* _Input data_
**********

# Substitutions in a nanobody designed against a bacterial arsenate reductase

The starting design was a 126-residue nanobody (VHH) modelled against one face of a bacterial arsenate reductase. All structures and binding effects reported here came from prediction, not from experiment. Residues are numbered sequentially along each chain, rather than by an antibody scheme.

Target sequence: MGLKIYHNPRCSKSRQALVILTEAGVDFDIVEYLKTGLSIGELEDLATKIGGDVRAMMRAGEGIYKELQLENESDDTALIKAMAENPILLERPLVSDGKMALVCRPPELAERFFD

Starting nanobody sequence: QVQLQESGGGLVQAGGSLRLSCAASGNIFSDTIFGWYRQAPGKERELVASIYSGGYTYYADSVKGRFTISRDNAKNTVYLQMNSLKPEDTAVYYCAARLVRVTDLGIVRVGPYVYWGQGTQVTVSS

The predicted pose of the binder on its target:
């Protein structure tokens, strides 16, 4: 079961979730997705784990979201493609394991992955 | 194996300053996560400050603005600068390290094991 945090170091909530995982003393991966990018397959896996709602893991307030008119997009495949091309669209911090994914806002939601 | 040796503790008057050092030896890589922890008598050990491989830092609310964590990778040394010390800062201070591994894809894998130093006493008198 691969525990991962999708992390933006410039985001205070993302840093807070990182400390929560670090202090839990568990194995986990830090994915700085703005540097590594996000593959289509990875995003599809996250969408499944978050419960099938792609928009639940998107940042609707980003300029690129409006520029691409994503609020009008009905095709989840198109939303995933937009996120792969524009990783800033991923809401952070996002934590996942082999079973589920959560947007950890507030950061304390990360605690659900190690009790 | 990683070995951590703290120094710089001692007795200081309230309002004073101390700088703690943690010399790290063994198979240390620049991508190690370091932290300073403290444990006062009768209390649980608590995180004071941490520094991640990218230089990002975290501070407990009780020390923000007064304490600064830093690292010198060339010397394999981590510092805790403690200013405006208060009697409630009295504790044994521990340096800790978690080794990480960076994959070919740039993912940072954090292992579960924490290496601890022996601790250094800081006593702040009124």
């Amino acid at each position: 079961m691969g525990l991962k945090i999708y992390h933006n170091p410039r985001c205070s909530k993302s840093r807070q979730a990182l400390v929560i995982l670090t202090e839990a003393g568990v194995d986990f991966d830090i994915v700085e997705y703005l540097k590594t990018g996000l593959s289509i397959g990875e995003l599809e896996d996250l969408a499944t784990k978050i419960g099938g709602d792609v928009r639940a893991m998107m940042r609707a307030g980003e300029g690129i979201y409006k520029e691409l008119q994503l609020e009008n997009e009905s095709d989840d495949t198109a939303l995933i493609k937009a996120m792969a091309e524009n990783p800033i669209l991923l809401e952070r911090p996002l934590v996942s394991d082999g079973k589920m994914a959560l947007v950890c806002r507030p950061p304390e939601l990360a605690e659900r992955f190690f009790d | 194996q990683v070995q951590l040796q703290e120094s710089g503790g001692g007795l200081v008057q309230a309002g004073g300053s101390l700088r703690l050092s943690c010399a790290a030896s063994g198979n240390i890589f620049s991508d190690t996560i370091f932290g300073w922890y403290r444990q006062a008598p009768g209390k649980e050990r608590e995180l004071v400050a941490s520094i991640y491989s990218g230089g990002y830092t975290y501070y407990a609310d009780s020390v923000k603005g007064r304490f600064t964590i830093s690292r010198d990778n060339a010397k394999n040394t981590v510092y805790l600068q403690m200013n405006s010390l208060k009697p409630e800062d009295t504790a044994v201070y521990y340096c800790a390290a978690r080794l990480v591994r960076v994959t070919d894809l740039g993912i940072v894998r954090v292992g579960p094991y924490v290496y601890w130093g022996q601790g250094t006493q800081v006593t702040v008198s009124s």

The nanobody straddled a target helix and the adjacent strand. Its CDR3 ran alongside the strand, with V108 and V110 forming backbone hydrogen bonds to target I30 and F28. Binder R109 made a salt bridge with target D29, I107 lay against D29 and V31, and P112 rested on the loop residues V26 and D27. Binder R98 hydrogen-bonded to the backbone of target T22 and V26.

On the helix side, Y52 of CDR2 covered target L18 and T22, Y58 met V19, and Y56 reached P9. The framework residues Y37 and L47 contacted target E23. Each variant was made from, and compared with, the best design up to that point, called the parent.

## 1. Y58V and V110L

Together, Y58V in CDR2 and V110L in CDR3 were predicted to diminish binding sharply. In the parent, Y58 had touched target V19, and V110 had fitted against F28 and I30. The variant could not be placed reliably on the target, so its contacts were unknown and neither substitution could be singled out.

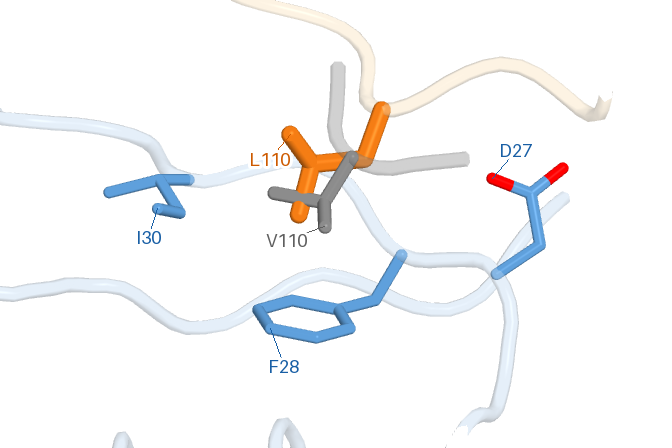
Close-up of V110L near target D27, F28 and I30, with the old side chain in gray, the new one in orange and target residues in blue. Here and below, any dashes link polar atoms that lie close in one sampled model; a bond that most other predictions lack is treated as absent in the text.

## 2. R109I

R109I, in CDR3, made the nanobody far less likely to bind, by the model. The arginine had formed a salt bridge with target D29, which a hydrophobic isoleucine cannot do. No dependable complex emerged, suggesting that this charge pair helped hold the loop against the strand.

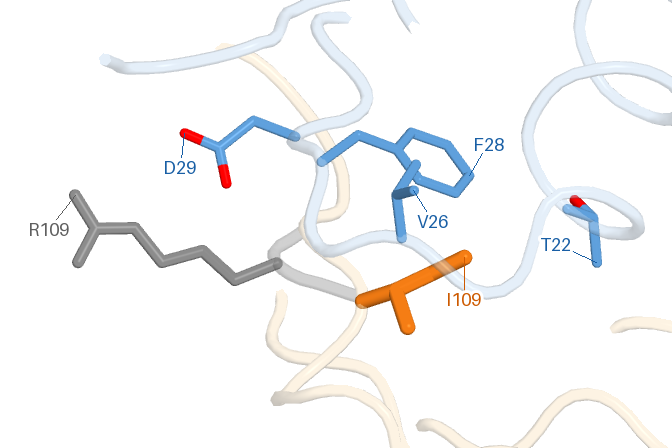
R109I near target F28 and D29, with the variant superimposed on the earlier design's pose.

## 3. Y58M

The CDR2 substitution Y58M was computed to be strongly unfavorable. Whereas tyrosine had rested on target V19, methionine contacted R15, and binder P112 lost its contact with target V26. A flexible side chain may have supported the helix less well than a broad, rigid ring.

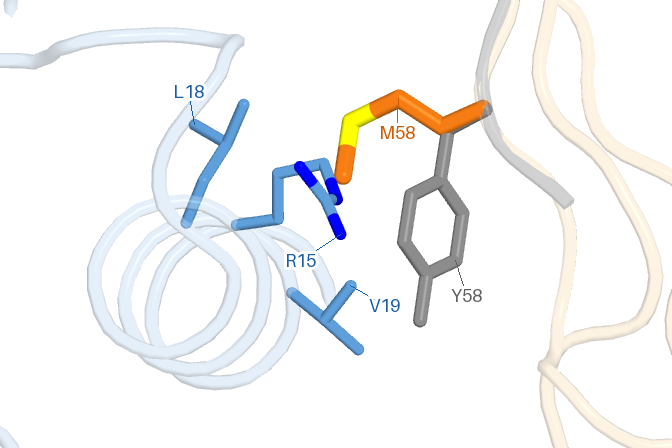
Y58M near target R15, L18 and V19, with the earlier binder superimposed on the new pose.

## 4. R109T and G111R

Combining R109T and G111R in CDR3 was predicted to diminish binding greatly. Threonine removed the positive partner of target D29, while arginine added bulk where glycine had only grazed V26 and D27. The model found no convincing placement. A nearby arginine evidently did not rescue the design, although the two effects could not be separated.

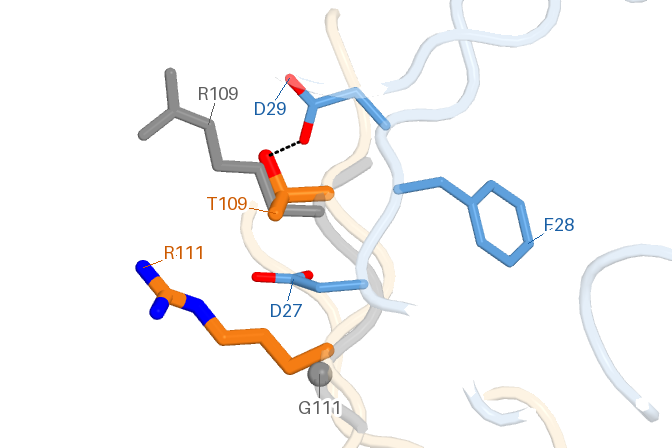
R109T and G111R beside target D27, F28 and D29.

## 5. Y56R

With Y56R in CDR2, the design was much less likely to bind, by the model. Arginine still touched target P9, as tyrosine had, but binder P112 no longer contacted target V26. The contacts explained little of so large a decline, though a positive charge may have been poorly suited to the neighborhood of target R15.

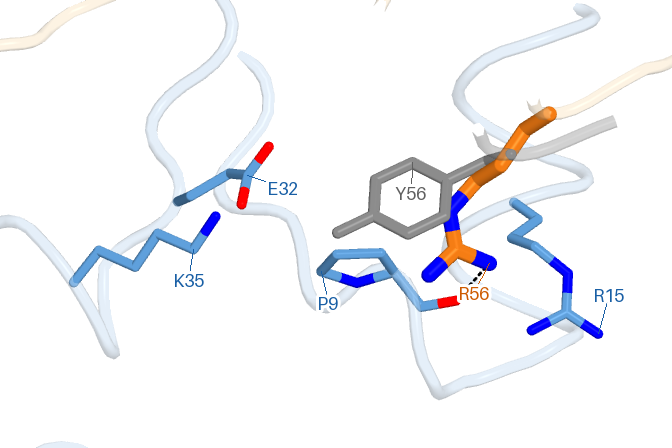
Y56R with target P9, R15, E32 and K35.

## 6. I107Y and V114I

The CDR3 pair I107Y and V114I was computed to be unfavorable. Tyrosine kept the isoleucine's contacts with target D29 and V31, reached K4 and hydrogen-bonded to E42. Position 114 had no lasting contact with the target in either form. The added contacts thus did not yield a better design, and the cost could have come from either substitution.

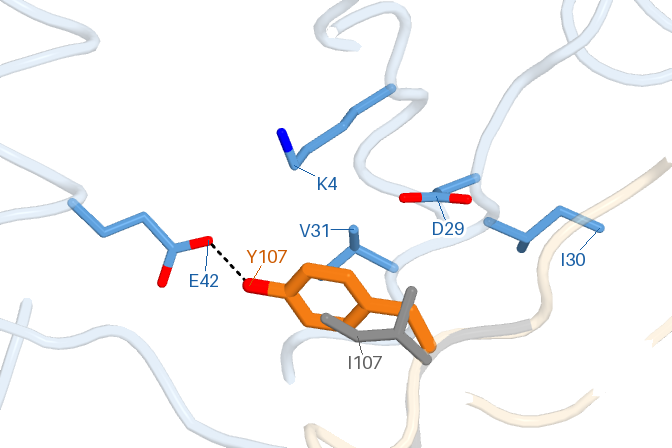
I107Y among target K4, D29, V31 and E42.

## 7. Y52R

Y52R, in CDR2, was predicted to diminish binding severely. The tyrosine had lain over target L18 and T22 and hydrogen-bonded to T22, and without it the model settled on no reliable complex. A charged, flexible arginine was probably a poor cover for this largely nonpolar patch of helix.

**********

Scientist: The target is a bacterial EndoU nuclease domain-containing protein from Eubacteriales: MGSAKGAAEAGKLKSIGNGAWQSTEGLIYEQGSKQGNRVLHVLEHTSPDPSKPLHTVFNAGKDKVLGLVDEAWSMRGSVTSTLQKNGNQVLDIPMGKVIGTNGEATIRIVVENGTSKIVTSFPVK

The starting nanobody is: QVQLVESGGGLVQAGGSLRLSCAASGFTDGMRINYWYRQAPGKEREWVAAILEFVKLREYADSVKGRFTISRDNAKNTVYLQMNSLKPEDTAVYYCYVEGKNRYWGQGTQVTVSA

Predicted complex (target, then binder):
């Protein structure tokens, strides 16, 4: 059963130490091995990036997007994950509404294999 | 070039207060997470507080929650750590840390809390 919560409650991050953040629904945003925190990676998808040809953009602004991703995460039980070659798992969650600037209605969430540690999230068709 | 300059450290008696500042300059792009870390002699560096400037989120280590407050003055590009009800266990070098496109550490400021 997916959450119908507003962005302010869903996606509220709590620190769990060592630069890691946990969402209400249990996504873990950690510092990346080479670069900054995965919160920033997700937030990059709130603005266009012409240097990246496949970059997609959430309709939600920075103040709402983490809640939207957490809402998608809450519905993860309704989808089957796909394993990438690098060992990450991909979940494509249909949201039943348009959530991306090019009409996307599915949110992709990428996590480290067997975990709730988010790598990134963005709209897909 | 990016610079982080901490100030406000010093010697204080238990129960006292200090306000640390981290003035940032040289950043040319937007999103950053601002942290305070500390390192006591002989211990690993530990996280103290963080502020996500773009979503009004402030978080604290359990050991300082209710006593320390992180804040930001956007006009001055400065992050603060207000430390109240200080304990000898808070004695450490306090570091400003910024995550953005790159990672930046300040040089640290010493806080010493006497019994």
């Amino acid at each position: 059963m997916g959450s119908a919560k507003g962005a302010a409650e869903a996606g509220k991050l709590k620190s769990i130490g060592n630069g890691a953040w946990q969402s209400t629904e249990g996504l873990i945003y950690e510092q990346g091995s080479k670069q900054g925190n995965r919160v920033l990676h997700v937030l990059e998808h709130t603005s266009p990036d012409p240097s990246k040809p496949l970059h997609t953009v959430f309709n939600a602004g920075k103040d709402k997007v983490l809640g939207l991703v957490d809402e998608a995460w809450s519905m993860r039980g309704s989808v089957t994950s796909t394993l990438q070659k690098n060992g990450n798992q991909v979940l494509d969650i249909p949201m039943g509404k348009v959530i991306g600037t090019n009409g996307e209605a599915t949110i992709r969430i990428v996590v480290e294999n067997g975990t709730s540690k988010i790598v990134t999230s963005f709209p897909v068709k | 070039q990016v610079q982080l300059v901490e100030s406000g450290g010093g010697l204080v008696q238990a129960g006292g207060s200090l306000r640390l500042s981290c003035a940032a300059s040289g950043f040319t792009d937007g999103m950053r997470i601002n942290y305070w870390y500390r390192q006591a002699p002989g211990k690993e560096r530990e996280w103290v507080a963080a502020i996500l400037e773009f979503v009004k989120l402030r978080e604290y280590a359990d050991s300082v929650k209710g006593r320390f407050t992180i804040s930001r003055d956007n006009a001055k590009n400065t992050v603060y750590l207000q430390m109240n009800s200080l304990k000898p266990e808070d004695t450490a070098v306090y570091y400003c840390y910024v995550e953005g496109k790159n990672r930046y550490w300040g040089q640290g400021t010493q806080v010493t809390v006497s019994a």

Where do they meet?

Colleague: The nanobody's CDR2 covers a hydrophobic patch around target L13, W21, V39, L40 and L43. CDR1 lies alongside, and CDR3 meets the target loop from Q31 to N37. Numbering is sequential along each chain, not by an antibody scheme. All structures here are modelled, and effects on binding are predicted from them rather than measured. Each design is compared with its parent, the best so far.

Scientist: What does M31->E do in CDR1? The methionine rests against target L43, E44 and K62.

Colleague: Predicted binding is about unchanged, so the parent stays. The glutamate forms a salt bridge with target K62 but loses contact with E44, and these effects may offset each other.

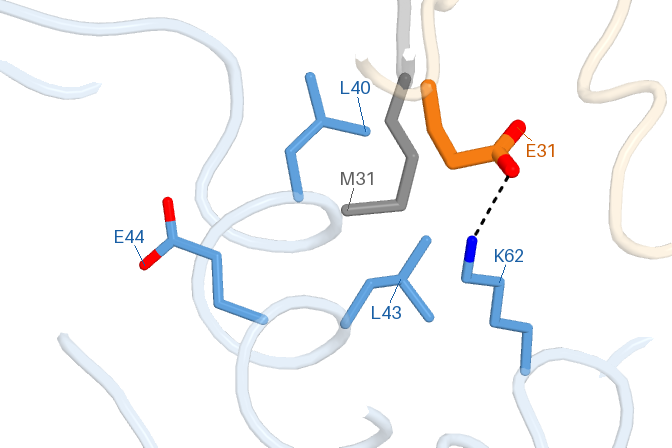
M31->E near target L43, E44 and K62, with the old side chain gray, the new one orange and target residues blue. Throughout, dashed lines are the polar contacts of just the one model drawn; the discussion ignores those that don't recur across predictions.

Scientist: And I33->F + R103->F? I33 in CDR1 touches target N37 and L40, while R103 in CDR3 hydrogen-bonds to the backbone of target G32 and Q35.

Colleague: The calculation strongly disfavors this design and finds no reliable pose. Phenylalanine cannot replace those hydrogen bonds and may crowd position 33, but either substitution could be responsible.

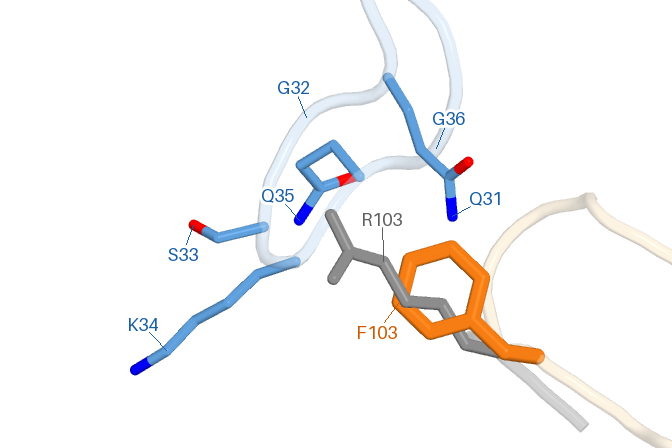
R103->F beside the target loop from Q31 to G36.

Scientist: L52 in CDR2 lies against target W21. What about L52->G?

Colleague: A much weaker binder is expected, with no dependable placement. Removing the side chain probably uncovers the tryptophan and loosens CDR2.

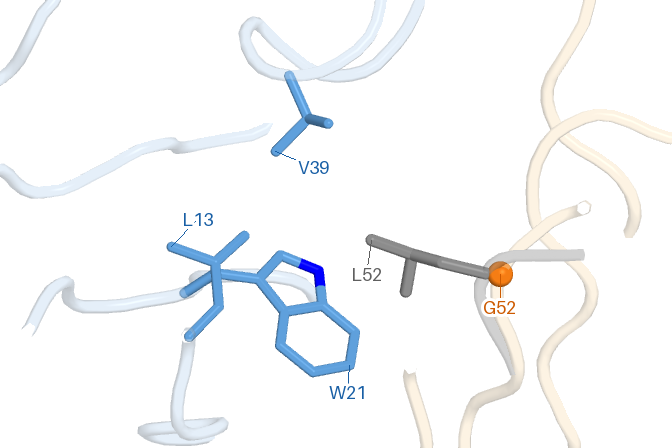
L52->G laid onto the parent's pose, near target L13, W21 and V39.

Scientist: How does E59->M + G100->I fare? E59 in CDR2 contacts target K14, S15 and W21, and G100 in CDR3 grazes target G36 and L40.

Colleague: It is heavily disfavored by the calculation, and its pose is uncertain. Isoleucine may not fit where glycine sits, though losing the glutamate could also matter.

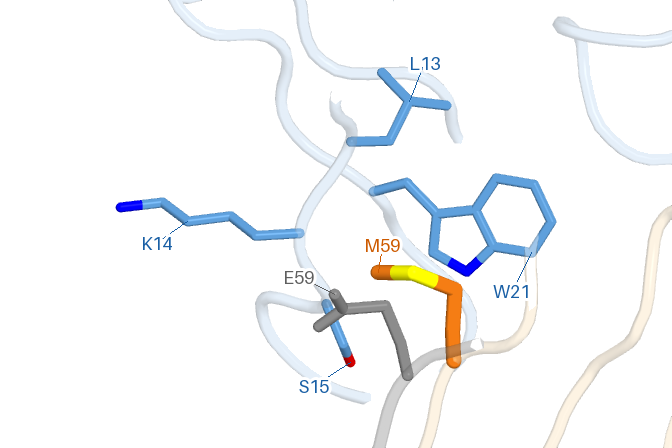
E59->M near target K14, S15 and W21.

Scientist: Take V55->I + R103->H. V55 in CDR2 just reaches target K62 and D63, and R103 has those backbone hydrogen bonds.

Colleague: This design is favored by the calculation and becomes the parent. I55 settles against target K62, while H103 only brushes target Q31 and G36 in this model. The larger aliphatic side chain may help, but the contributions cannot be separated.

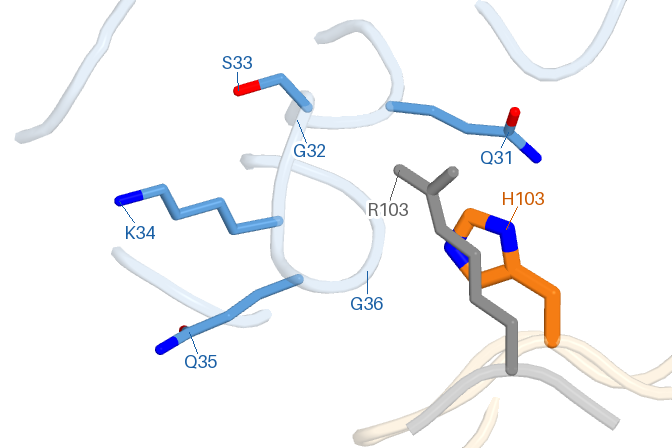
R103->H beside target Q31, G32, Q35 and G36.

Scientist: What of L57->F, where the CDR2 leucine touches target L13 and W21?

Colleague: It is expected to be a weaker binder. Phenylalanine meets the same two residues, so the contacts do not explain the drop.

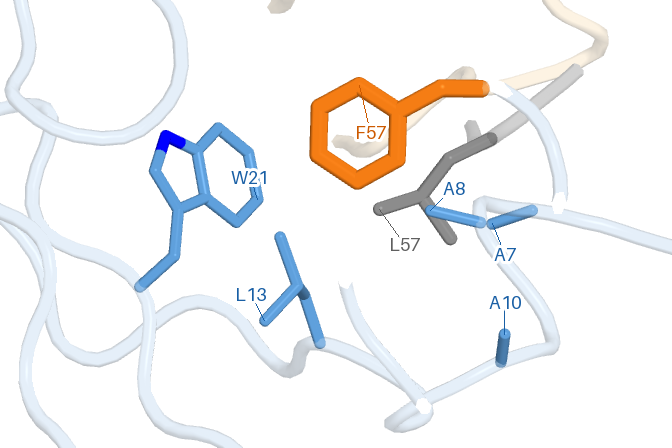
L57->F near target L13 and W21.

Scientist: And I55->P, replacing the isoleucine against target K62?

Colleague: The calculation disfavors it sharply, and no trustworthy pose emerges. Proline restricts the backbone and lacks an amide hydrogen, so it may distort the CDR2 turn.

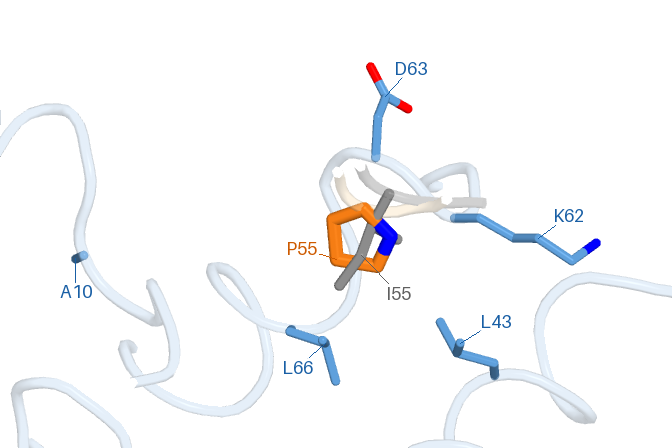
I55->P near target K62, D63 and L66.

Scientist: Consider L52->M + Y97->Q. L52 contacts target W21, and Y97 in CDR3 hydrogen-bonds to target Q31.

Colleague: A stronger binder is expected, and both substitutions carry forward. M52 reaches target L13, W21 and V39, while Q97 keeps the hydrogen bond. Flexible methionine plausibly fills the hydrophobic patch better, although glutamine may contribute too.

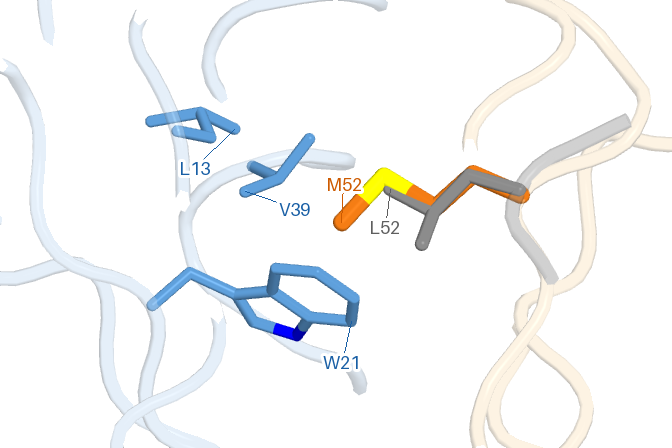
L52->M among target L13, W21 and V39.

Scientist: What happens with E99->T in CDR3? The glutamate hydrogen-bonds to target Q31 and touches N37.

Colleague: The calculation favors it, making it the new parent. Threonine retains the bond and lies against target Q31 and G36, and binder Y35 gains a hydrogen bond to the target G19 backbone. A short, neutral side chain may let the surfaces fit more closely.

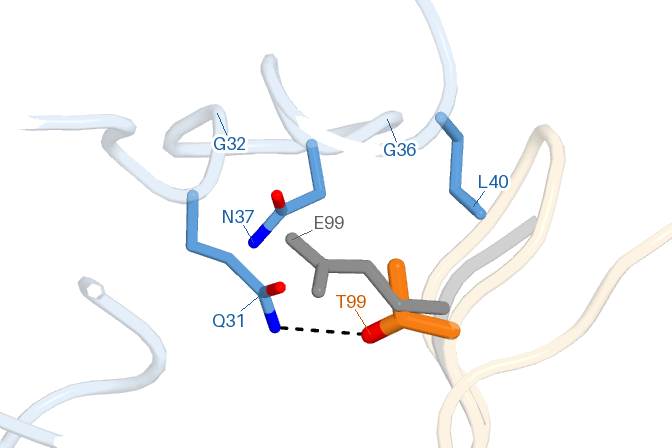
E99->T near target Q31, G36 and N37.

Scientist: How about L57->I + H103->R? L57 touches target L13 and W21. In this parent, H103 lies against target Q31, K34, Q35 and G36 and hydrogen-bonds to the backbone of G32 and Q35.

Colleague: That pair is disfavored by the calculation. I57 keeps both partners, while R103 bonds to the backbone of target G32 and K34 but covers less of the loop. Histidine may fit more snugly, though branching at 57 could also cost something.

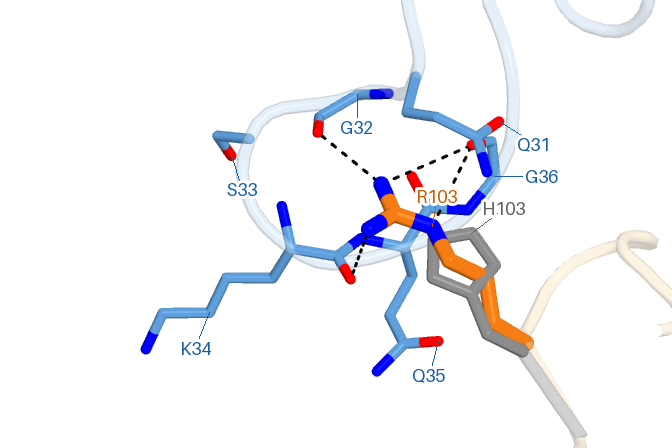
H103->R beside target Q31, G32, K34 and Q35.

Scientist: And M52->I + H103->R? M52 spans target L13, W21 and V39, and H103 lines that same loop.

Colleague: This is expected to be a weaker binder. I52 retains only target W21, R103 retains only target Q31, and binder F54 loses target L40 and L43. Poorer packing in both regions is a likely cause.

**********

* _Requirement_
Wherever a line of the data holds "rested", copy that line.

* _Answer to the problem_
The nanobody straddled a target helix and the adjacent strand. Its CDR3 ran alongside the strand, with V108 and V110 forming backbone hydrogen bonds to target I30 and F28. Binder R109 made a salt bridge with target D29, I107 lay against D29 and V31, and P112 rested on the loop residues V26 and D27. Binder R98 hydrogen-bonded to the backbone of target T22 and V26.
The CDR2 substitution Y58M was computed to be strongly unfavorable. Whereas tyrosine had rested on target V19, methionine contacted R15, and binder P112 lost its contact with target V26. A flexible side chain may have supported the helix less well than a broad, rigid ring.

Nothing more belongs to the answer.